I like to incorporate two or three plyometric exercises into the beginning of my workouts after my warm-up. Since they demand so much of your bod, you don’t want to go into them already fatigued from a bunch of other moves. Want your entire workout to have plyometric vibes ? You can do that, too. Just be ready to feel the burn in ways you’ve never felt it before.

Start standing facing a plyo box ( about two-feet away from it ). Rise up onto balls of feet and swing straight arms over head, then bend knees and push hips back into a hinge position and swing arms back behind body to gain momentum to explode up off floor and jump up onto the box. Land in a squat position, with knees bent, feet flat, and hands in front of chest. Then stand up straight and step back down to starting position. That’s one rep.

Start in a plank place, then jump feet forward outside of hands. Drop butt below knees, lift torso up, and raise hands to chest level. Reverse the movement to return to start. That’s one rep.

Start standing with feet under hips next to a plyo box, bent forward to place both hands flat on the top of it. Press through hands, brace core, and kick feet up and back towards glutes to hop body over to opposite side of box. Reverse the movement to return to start. That’s one rep.

Start standing with hands at sides. Hop up into the air. Upon landing, squat down, press hands into floor, and kick feet up into air higher than shoulder height. Let feet land directly under body, then hop back up. That’s one rep.

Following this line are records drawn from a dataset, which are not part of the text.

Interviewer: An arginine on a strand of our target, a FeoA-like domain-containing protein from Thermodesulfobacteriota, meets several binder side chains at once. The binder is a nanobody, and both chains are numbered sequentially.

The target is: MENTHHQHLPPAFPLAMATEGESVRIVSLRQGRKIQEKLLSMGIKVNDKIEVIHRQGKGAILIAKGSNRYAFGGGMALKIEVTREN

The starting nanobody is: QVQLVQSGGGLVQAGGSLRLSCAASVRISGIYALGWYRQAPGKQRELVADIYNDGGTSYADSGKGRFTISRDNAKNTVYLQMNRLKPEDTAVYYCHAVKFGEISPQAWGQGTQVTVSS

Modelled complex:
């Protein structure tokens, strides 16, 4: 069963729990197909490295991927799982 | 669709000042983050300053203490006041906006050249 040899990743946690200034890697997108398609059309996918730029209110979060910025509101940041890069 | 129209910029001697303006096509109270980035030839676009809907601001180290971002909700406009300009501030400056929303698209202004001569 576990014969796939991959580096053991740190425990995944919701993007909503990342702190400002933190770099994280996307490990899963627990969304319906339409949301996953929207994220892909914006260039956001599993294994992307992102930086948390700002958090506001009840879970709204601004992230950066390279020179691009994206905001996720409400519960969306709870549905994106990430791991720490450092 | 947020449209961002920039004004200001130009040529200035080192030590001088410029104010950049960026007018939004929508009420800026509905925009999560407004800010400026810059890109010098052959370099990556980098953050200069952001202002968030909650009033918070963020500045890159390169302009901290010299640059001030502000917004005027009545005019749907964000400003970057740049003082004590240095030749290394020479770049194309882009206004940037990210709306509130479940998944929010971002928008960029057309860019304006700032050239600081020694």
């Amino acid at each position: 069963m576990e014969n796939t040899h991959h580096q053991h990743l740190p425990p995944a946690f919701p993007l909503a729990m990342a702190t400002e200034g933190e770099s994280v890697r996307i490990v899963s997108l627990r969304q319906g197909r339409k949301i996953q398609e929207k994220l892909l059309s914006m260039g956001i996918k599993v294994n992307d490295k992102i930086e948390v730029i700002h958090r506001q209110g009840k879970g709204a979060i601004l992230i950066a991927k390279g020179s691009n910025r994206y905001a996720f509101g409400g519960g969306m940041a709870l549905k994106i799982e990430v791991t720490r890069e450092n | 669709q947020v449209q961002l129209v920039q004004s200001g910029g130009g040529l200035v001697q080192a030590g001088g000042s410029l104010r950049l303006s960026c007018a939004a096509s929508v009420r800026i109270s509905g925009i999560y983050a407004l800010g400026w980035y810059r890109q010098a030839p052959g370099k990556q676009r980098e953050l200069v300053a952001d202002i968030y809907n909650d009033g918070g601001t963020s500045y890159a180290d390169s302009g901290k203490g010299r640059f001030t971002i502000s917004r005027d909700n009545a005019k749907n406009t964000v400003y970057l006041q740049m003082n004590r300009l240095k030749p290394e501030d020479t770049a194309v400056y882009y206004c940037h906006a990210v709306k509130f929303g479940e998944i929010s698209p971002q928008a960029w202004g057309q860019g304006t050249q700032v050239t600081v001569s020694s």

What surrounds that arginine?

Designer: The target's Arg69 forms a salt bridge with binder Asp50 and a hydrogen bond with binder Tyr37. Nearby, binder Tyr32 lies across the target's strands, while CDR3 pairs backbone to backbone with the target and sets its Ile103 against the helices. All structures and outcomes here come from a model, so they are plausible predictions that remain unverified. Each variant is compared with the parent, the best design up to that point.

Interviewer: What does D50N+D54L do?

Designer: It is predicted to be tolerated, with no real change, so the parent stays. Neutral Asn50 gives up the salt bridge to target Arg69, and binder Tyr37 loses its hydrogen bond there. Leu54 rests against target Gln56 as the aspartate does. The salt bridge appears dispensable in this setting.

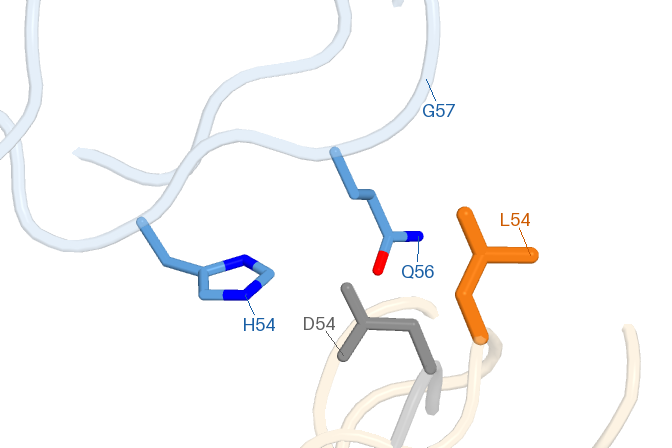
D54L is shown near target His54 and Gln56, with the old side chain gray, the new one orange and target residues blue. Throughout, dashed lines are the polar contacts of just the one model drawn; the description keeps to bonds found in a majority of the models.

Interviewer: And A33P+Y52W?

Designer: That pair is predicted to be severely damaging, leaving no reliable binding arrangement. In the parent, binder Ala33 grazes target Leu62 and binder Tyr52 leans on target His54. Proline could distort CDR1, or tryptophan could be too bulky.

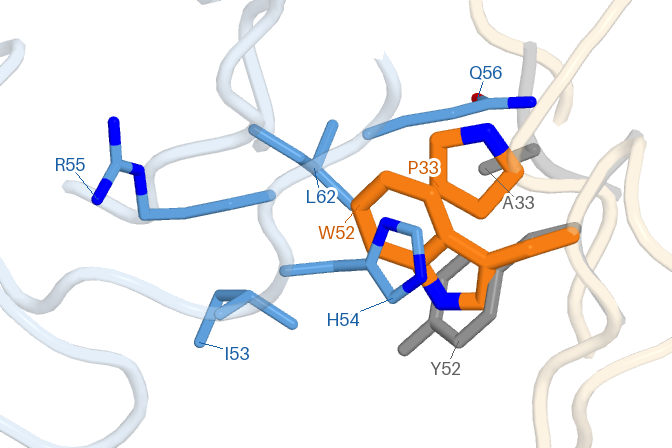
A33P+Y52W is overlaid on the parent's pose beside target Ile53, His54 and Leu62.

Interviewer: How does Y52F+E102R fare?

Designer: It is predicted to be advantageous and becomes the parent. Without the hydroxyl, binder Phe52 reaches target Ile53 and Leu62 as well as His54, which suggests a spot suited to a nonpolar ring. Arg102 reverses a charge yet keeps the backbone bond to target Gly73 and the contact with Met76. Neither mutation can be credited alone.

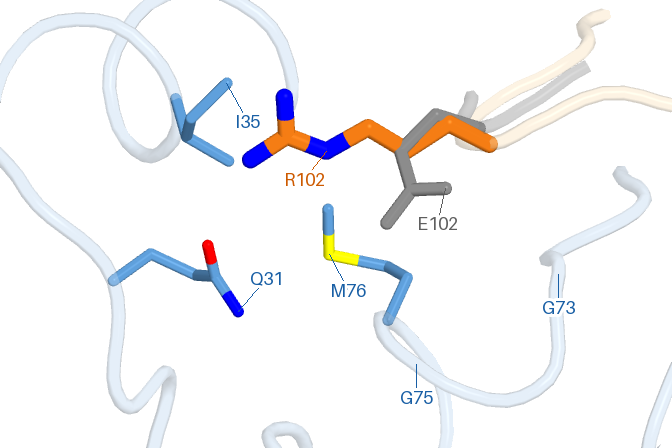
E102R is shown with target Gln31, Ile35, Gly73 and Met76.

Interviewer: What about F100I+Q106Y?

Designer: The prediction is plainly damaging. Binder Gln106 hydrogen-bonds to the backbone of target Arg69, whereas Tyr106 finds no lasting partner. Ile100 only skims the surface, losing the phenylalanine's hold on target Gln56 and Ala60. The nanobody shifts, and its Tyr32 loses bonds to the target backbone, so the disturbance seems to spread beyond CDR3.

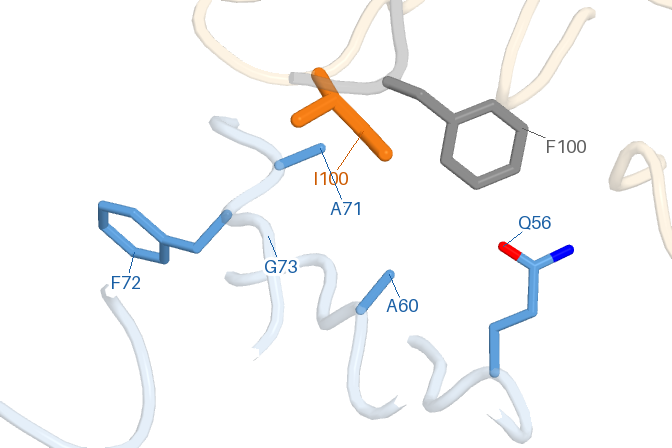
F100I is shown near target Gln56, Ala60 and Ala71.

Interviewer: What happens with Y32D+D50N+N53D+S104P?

Start standing with feet under hips to the right of a plyo box. Rise up onto balls of feet and lift arms overhead, then with momentum, push hips back into a hinge place and swing arms back. Use this oomph to press through feet while swinging arms forward to explode up off floor. In mid-air, rotate entire body 90 degrees to the left and land in a slight squat position with hands in front of chest on top of the box, knees bent and feet flat. Stand up straight, then step back down to starting position. That’s one rep.

Start in a plank position with shoulders stacked over wrists and core engaged. Drive right knee toward chest, then return to plank and quickly repeat with the left. Keep alternating sides as quickly as possible. That’s one rep.

Start standing on right foot at far right end of mat or workout space with left leg bent, left foot lifted and crossed behind right leg, left arm bent and crossed in front of body, right arm behind back, and torso tilted slightly forward. Take a big hop to left switching arms and legs to mirror move on opposite side. Jump back to start. That’s one rep.

to start, stand with feet together and hands at sides. Then, lift arms out and overhead while jumping feet out past shoulders. Without pausing, quickly reverse the movement to return to start. That’s one rep.

Start standing with feet just outside of shoulders holding one dumbbell with both hands in front of body, arms extended straight toward floor. Lift right foot up off mat and behind body while bending at elbows to swing weight over left shoulder. Quickly hop from left foot to right while straightening arms and drawing dumbbell diagonally across chest toward right hip, torso and gaze follow weight. That’s one rep. ( Make sure to switch your starting foot for the second round. )

Get into a plank position, with shoulders stacked on top of wrists. Keeping core engaged, tap right shoulder with left hand while jumping both feet out wide to sides. Return to start, then repeat on the opposite side. That’s one rep.